还是来自海洋文明常吃鱼的汤若望有见识,赶紧用南京土话叫嚷起来:“别愣着,赶紧杀鱼,再蹦哒肉都磕坏了!”
两旁的水手这才如梦初醒,在汤若望的吆喝中,用刀刺鱼后脑,旋即迅速的开膛放血,把内脏鱼鳃去除,然后用锋利的割鱼刀将鱼分割成片,后世的船上都有冷库,可惜如今就算宋青书翻了天去也没有足够的制冷技术,只好采用传统方法,抹上盐巴,密封在了大木桶中。
这第一网,差不多就是两千斤的鱼获,看的曹三喜还真是咂舌,早知道海里这么生性,干嘛他还累死累活的养羊养猪啊?
宋青书也有点内牛满面了,新切下来的金枪鱼腹肉,在后世一公斤就能卖好几万,他也就是隔着屏幕淌淌口水,如今是一大盘子新鲜的摆在旁边,而且还是用硝制冷弄出来的冰块冰过得,旁边摆着芥末与镇江酱油,香醋,混开了,一块塞进嘴里,顿时那股子特有的鲜美感冲刺整个口腔。
看着宋青书吃的大呼小叫,曹三喜等几个股东也是好奇的来尝鲜,可惜,几个家伙不识货,从日本运来的绿芥末山葵酱蘸了厚厚一层,然后把鱼肉扔嘴里,一个个顿时不是眼泪直流,就是在一旁拼命地锤着夹板。
下午的最后一点时间全用来打鱼了,原本宋青书还以为一条船仅仅能装一万斤,实际上两千料的大福船载重是一百九十四吨之多,各个船不过装了个船底儿,估计要装满,这个进度还得打几天的鱼。

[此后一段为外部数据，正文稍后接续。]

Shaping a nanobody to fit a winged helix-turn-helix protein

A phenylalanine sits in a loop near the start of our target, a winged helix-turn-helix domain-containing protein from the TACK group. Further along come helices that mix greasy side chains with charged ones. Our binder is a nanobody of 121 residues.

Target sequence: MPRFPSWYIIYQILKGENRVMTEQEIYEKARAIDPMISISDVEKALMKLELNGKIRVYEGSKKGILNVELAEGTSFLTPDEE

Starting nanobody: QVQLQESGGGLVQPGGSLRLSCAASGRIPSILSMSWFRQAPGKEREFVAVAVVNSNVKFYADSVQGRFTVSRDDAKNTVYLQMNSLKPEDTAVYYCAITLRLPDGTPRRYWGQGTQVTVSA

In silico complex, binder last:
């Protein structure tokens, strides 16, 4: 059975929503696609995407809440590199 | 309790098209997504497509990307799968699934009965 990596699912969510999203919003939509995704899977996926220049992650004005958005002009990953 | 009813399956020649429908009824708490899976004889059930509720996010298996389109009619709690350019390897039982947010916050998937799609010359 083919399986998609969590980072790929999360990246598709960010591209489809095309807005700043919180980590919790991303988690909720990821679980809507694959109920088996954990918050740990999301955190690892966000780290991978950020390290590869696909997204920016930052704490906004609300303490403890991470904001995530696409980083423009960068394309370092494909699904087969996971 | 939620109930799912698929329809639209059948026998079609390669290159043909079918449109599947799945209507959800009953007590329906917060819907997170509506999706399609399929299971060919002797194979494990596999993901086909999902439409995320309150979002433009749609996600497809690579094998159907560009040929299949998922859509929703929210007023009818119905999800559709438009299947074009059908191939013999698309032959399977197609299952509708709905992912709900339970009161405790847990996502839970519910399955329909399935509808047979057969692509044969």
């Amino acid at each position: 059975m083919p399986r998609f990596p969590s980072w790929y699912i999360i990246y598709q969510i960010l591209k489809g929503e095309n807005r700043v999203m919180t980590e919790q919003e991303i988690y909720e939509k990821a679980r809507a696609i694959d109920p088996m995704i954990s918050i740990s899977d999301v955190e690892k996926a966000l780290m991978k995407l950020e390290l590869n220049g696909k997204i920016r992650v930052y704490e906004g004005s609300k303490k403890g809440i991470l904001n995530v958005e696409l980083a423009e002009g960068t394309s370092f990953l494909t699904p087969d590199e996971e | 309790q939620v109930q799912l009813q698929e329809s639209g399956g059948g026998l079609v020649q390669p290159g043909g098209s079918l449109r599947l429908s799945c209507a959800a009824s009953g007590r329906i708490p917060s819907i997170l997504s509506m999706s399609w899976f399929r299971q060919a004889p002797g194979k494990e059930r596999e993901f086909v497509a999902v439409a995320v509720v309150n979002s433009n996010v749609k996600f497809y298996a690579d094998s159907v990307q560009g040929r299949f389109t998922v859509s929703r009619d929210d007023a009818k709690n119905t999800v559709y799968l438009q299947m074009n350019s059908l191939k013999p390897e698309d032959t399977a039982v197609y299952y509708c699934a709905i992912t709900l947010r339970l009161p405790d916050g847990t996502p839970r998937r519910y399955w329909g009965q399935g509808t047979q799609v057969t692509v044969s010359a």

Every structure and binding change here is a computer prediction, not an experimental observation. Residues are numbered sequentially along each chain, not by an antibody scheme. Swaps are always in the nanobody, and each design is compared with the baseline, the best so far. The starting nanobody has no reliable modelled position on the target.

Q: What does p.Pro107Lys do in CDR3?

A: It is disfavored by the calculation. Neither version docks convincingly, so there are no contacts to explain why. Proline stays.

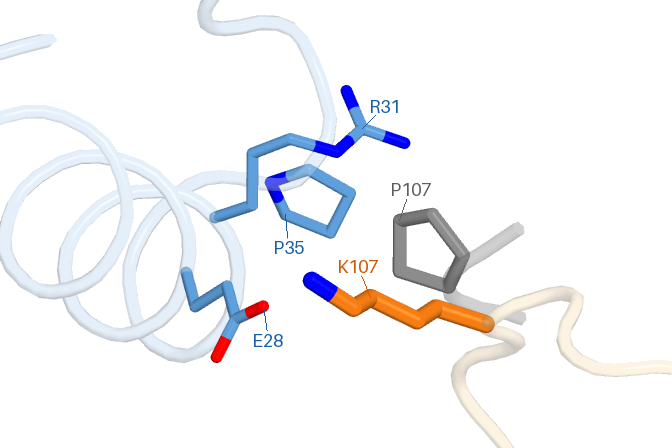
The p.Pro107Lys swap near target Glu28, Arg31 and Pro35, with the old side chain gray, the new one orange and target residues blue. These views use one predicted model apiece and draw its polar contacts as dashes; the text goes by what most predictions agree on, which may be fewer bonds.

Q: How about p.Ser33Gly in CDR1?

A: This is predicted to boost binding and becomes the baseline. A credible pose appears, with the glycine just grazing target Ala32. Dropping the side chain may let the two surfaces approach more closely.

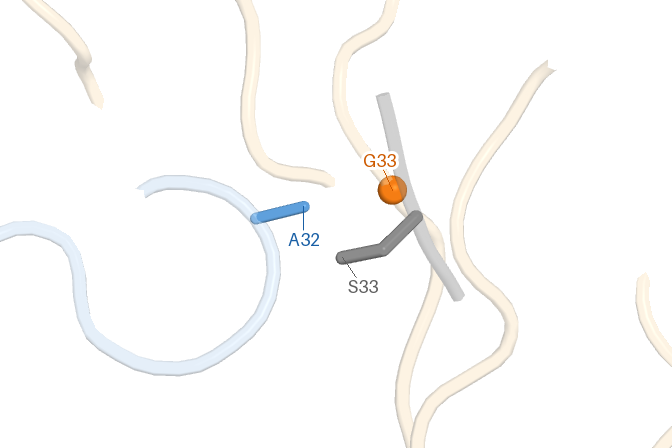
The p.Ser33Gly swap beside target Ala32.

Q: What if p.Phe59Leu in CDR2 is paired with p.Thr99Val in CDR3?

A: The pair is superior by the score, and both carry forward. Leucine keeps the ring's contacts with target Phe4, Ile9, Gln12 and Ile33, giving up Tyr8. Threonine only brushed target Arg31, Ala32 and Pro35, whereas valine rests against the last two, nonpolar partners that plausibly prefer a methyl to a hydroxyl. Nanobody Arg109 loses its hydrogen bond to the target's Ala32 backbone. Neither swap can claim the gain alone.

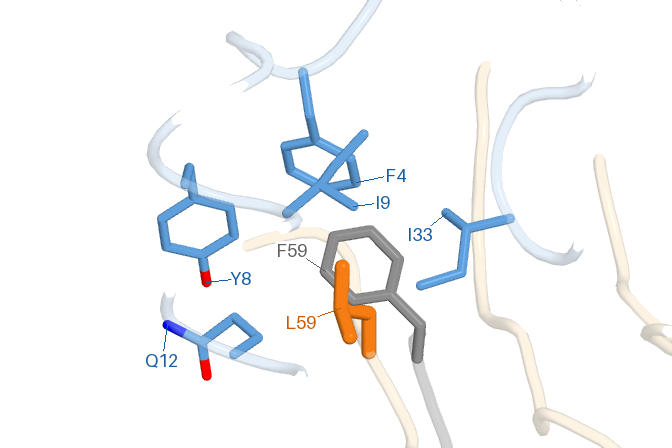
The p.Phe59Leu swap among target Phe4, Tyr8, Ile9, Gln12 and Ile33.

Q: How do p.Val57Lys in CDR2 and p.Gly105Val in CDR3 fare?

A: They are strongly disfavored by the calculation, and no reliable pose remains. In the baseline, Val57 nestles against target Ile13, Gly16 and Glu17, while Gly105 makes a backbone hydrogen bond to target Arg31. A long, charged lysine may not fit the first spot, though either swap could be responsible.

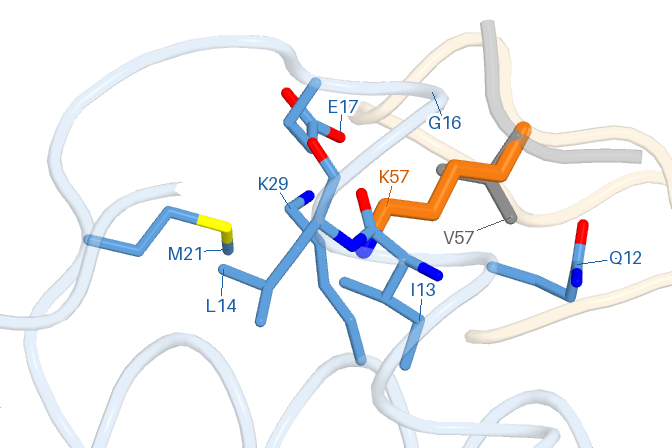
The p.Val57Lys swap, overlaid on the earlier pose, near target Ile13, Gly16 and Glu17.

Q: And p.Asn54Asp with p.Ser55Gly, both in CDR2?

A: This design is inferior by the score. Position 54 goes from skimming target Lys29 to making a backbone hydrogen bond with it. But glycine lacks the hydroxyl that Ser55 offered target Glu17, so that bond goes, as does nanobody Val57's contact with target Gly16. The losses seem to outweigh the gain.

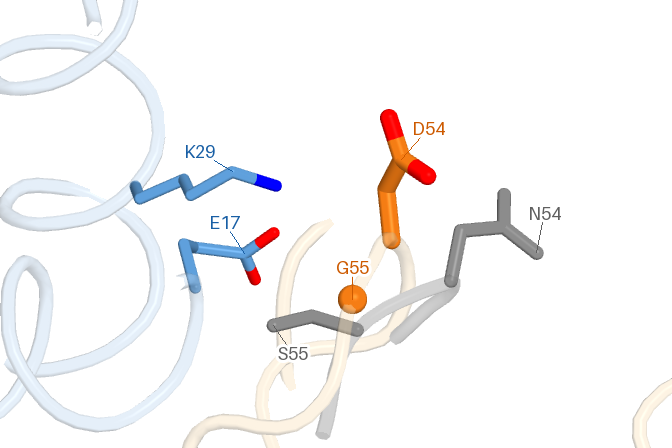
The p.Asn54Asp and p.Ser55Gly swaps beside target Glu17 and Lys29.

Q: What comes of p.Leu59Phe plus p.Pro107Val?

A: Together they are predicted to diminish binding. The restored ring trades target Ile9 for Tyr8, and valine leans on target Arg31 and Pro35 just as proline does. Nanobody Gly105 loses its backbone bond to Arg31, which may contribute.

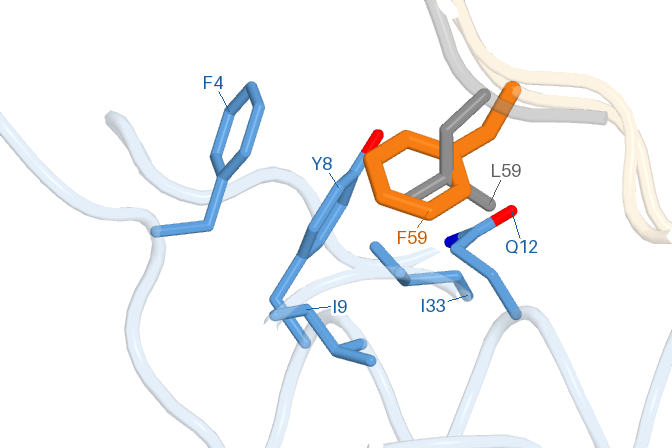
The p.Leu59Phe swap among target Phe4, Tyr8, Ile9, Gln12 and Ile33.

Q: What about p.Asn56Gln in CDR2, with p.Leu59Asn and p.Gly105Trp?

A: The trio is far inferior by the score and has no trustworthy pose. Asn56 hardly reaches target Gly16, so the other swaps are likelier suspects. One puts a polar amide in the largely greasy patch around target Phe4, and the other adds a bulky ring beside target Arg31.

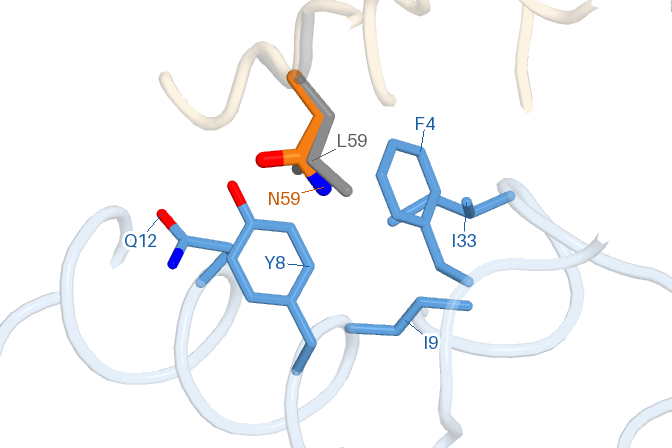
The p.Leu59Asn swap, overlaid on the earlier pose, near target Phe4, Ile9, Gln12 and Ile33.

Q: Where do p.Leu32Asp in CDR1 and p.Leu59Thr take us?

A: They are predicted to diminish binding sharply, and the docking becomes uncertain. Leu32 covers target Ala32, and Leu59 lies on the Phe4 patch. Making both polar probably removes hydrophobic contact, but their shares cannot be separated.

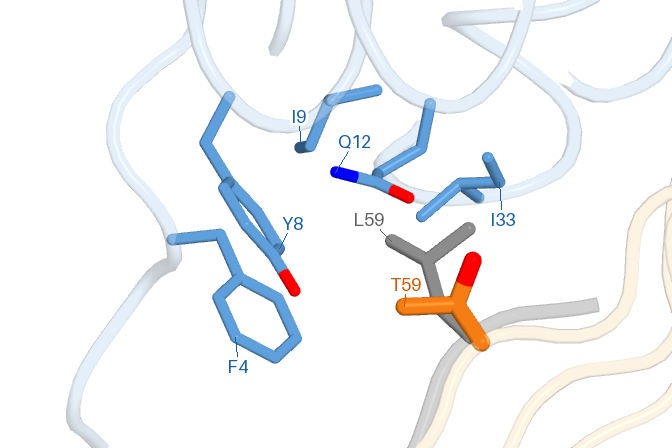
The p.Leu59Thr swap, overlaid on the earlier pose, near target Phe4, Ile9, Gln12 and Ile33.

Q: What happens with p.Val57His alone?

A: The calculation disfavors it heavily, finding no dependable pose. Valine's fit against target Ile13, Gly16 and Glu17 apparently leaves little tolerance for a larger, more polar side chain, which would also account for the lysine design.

不过宋青书运气不太好,傍晚还是晴空万里,到了后半夜,一场大暴雨突然就袭击了来,大海仿佛变了个脸色,巨大的风浪足足几米,拍打在船身上,就算这个规格的大福船在海里依旧如同澡盆里的玩具那样,摇摆个不停。
尤其是那高耸的船楼,摆动幅度更是快三十度了,让待在里头的宋青书差不点没把早晨吃的小笼包都给吐出来。

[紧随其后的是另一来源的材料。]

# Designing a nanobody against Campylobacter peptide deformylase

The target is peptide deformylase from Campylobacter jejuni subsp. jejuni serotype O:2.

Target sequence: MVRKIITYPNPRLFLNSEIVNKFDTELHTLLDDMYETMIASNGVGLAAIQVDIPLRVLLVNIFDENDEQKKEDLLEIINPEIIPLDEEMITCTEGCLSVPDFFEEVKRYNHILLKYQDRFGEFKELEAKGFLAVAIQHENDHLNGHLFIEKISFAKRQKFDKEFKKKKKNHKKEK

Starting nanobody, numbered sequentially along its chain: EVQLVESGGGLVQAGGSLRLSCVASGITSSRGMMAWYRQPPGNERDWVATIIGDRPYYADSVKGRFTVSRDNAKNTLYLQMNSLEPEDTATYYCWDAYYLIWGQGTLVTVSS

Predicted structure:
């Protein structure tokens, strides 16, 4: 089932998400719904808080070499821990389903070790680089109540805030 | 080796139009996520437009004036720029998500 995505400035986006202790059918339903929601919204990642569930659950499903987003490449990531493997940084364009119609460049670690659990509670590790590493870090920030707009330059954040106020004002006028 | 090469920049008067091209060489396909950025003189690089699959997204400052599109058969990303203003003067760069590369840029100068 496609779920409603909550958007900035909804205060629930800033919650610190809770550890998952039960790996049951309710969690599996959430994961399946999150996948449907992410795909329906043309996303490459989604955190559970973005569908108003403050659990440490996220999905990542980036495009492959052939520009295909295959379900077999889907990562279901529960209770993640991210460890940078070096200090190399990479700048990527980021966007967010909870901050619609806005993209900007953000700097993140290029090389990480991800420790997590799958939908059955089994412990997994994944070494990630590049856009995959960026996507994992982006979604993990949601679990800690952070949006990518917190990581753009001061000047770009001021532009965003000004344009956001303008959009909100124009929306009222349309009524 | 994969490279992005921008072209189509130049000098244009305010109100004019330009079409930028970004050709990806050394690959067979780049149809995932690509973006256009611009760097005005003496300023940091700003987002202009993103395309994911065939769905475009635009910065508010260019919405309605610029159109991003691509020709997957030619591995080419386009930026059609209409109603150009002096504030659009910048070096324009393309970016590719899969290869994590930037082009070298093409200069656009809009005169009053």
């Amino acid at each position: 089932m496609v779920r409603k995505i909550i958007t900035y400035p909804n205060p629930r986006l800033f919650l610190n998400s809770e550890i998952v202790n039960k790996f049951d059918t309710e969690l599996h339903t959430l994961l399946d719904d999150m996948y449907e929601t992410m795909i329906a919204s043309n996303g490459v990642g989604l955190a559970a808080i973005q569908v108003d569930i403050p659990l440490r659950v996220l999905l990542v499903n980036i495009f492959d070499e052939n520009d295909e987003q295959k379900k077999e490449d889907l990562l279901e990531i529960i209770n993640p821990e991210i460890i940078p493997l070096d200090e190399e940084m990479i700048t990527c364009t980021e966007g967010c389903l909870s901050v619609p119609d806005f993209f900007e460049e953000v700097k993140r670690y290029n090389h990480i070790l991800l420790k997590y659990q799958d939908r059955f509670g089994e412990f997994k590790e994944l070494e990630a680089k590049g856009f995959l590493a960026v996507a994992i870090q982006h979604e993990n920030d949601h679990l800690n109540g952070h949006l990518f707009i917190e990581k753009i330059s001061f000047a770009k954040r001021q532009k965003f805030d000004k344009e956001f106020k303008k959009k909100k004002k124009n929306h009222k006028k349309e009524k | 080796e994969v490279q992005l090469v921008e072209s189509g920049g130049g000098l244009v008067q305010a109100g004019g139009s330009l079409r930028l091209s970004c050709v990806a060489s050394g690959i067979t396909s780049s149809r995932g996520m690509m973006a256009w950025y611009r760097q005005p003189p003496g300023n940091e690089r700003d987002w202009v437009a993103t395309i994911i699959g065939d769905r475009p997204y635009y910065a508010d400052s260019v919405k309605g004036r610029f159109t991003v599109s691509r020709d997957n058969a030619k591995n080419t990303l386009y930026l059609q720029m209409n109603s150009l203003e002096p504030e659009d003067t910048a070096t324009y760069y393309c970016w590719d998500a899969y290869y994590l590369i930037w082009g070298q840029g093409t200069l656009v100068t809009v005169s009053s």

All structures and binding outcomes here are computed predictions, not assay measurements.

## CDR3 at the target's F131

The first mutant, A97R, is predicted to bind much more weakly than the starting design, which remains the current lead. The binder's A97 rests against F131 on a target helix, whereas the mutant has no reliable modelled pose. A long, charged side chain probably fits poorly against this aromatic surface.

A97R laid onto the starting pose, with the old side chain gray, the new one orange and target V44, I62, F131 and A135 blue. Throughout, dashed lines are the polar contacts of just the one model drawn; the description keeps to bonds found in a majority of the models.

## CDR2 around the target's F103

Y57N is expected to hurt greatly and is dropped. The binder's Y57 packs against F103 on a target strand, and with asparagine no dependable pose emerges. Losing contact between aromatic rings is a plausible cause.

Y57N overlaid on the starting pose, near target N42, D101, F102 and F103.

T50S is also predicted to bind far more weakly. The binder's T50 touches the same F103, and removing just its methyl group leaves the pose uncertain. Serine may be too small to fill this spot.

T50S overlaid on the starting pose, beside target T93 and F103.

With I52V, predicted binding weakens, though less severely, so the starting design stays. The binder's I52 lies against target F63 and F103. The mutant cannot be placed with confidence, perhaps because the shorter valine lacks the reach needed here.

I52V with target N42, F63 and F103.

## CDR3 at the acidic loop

还好这次招募的水手有些是出过远洋的,还算有经验,还有汤若望算是个门外专家,大声的吆喝中,落帆,划桨,紧急在近海的一个荒岛避了下,这才躲过暴风中心。
后半夜,除了豆粒大小的雨点还噼噼啪啪的拍打着夹板,可算晃动的幅度不是那么大了。
曹三喜等股东悲催的缩在客舱里,滋溜滋溜的喝着温黄酒,别看这是六月份,一场暴雨气温甚至能降到几度,也是好不容易舒服了点,宋青书是颇有些郁闷的缩在船长室内另一头则坐着雨大的胡子头发都贴在一起,还那么生性的红胡子汤若望。
烤着火炉,累了半天两人一时间倒是都没说话。
好一会,还是宋青书郁闷的先开了腔,颇有些懊恼的问道:“神父,你们那面的船,都是什么样的啊?相比之下,咱们现在的船,是能强出去还是能弱出去?”

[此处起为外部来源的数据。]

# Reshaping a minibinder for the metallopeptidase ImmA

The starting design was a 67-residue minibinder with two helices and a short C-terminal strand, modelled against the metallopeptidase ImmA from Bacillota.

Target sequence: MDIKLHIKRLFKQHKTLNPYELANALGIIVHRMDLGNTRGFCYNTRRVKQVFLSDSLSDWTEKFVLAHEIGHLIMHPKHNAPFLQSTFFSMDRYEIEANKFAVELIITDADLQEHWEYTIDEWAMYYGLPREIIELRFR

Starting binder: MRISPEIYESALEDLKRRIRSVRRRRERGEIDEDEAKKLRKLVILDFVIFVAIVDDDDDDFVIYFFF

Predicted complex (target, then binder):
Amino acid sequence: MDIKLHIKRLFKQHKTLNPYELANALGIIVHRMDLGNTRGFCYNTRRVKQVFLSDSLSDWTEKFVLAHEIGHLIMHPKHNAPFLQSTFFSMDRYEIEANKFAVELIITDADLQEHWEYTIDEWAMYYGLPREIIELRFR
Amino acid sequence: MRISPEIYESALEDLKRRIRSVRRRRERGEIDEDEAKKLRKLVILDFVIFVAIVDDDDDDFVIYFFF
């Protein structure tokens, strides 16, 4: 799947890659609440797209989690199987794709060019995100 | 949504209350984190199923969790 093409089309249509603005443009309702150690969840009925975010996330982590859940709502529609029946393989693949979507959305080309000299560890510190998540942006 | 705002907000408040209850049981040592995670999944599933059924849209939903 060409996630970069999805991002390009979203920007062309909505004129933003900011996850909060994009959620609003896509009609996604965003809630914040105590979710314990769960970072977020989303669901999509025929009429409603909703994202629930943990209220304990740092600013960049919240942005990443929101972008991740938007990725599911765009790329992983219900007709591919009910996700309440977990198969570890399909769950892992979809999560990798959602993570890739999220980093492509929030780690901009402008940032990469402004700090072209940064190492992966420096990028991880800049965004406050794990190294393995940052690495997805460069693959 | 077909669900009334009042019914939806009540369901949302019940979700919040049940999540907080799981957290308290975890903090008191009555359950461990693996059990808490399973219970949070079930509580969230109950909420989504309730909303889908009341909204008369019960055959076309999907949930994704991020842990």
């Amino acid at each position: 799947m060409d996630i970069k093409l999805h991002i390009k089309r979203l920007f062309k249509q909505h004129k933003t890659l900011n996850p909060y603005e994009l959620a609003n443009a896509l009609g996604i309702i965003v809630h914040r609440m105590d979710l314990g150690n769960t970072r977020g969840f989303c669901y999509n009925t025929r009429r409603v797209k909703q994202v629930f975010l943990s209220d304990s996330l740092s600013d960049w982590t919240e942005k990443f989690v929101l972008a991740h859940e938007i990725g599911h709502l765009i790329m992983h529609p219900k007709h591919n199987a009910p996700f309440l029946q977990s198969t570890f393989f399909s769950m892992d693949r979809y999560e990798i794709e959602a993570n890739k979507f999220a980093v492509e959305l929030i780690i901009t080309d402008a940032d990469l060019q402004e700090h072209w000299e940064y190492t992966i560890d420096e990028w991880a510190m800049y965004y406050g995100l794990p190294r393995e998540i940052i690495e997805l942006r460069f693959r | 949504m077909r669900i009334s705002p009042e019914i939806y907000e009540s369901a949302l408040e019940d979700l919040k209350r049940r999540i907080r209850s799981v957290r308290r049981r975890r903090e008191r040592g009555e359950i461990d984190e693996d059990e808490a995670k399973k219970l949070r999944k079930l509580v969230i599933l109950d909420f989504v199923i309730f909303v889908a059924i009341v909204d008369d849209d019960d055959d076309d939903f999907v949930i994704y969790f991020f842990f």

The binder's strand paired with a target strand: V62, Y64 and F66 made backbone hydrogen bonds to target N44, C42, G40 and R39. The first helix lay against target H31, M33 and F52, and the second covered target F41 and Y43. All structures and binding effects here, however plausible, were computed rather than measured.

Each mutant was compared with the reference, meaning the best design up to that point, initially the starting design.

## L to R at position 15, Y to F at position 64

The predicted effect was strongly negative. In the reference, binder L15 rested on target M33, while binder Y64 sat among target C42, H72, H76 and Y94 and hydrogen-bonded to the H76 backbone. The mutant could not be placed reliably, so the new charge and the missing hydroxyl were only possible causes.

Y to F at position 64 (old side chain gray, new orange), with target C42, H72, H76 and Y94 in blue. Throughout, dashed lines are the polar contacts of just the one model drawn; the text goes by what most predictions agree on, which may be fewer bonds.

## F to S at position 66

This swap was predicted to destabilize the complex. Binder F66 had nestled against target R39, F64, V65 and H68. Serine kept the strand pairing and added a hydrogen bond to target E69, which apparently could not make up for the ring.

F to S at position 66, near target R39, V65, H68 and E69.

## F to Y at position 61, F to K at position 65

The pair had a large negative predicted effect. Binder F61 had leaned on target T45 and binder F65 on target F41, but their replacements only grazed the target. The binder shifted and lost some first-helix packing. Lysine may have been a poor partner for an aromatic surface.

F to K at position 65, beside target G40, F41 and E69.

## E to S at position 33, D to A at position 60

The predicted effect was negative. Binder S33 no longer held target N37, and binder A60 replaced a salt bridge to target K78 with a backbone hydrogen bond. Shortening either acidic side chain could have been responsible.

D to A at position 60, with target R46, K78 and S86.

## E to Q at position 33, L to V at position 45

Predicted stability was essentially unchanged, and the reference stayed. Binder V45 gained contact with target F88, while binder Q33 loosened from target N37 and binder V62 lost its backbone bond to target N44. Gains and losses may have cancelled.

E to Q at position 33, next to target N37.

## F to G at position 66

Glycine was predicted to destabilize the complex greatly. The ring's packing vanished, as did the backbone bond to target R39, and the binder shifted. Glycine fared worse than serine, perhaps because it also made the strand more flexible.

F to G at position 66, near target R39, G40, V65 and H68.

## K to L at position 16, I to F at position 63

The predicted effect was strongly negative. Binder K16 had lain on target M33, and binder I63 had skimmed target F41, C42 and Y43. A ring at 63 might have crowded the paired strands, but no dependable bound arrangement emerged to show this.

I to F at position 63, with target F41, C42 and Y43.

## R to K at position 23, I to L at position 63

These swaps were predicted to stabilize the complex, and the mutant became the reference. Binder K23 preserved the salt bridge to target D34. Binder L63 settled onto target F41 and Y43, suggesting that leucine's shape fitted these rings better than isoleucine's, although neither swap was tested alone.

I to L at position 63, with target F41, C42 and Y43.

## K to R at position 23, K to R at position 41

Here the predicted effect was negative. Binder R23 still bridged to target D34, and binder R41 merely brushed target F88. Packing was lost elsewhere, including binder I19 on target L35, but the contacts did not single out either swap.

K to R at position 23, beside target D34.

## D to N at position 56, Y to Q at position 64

“宋小友,说实话,你这船,在内河航行是相当不错的,可是到了海里,就有点吃不住了,这船,航不了远洋,到不了新大陆!”
“为什么?”
毕竟是令华夏骄傲的福船类型,宋青书还是有点不甘心,汤若望也是老实人,要是别的船匠,估计该拼命说好话了,可他却是老老实实的一摊手。
“船太高了!而且船底儿还是平的,这样重心太过朝上,一但大风浪来袭,船容易侧翻!而且宋教友,你这船速度太慢,太笨重了,只有几节我来大明时候坐的西班牙卡维尔船,虽然比你这船小的多,可是速度至少能快上一倍,甚至还多,一但海盗或者大风浪来袭,这船,跑不掉!”
汤若望一席话还真是如同一盆冷水泼在宋青书头上。
不得不承认,在航海上,西方的确超过东方太多了。
其实也不奇怪,不论华夏,朝鲜,日本,这些中国文明圈里的国家,水战大多都是内河作战,最多也就沿海作战,相比于深海的波涛,内河,湖泊还有近海简直不是一个级别的,而且如今火器并没有成为水战的主导因素,就连称霸东南海的郑氏海盗集团,决定性还是跳船战,通过肉搏来获得别人的船,通过射箭,投掷来杀伤对方水兵,所以,船楼越高,水战时候越占便宜。
不光东方,甚至同时代的西方也没太拜托船船相交,靠着火枪与弯刀决胜负的思想,著名的英西大海战,西班牙无敌舰队的覆灭,也是摆在这种思想上,不过这个时代的西方,为了适应远洋的颠簸,已经把舰船的型号修改的完美了许多,让华夏落后了一大步。
又是沿着稍微远海的大陆架打了六天鱼,什么章鱼乌贼,大黄鱼小黄鱼还有带鱼对虾可算是弄了满满一船,六条大船的鱼获换算成粮食,足有五六千担了,一个小县一季的产量是有了,而且接下来几天,都是风平浪静,在没有遇到过大风浪,好了伤疤忘了疼的曹三喜几个财迷跟着车队把鱼肉运进罐头厂,立马又是找上了宋青书。